§ **Your goal**
Only the lines from the start of the data through the one containing "Target sequence, possibly" belong in your answer; return them exactly.

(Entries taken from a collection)
• • • • • • •

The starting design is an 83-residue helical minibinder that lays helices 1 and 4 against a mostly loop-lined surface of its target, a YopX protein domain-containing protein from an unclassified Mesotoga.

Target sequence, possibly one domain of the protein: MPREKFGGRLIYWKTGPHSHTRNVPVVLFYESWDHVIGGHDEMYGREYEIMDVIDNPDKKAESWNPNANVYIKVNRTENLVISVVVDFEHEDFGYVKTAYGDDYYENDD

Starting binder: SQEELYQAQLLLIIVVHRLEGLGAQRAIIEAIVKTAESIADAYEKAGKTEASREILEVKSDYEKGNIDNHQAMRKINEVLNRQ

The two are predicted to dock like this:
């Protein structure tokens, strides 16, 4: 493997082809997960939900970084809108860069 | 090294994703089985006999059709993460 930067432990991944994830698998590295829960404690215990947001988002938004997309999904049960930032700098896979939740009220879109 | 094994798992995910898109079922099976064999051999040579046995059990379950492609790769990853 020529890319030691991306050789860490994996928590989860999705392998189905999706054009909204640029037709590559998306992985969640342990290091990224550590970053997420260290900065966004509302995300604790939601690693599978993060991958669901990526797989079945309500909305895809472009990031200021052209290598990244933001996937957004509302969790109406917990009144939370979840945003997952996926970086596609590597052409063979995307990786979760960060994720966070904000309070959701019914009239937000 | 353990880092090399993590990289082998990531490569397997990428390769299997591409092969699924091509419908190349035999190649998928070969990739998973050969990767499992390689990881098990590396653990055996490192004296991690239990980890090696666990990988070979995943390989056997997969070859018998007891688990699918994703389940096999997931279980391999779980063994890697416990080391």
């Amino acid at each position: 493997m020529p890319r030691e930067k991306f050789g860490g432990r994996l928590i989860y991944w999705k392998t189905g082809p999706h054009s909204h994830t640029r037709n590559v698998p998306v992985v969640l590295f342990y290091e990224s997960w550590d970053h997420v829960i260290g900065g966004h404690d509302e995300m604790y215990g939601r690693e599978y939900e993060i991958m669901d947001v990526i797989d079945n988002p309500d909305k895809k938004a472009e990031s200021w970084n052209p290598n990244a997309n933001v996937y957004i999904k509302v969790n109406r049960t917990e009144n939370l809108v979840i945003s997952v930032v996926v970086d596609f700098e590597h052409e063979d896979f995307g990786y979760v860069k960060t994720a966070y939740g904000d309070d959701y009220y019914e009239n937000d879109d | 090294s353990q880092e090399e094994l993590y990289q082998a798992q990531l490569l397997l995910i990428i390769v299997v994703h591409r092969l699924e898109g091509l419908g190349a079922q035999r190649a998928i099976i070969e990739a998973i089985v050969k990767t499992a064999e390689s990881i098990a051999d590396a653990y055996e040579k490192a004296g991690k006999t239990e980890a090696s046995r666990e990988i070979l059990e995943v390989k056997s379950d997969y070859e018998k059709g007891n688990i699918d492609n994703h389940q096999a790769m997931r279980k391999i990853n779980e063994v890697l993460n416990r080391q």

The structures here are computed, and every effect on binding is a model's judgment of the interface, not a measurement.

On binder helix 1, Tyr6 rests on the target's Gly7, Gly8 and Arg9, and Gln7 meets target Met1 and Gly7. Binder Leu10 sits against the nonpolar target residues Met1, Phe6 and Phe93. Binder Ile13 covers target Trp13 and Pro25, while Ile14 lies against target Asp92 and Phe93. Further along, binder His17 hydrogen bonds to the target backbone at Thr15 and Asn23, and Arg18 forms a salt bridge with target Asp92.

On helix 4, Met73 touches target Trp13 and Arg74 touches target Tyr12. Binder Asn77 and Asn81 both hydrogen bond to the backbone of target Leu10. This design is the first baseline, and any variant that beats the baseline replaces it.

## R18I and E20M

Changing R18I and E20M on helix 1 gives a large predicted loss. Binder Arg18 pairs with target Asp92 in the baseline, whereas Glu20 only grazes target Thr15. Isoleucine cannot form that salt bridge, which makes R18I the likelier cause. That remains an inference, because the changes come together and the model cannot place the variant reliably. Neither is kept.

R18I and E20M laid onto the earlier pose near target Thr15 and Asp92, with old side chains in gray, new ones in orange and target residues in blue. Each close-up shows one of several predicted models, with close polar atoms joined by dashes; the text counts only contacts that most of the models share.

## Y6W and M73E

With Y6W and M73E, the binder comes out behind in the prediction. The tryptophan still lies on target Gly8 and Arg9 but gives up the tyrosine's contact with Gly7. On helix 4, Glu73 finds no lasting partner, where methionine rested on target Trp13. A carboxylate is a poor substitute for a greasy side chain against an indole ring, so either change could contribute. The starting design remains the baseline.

• • • • • • •

§ **Answer to this exercise**
The starting design is an 83-residue helical minibinder that lays helices 1 and 4 against a mostly loop-lined surface of its target, a YopX protein domain-containing protein from an unclassified Mesotoga.

Target sequence, possibly one domain of the protein: MPREKFGGRLIYWKTGPHSHTRNVPVVLFYESWDHVIGGHDEMYGREYEIMDVIDNPDKKAESWNPNANVYIKVNRTENLVISVVVDFEHEDFGYVKTAYGDDYYENDD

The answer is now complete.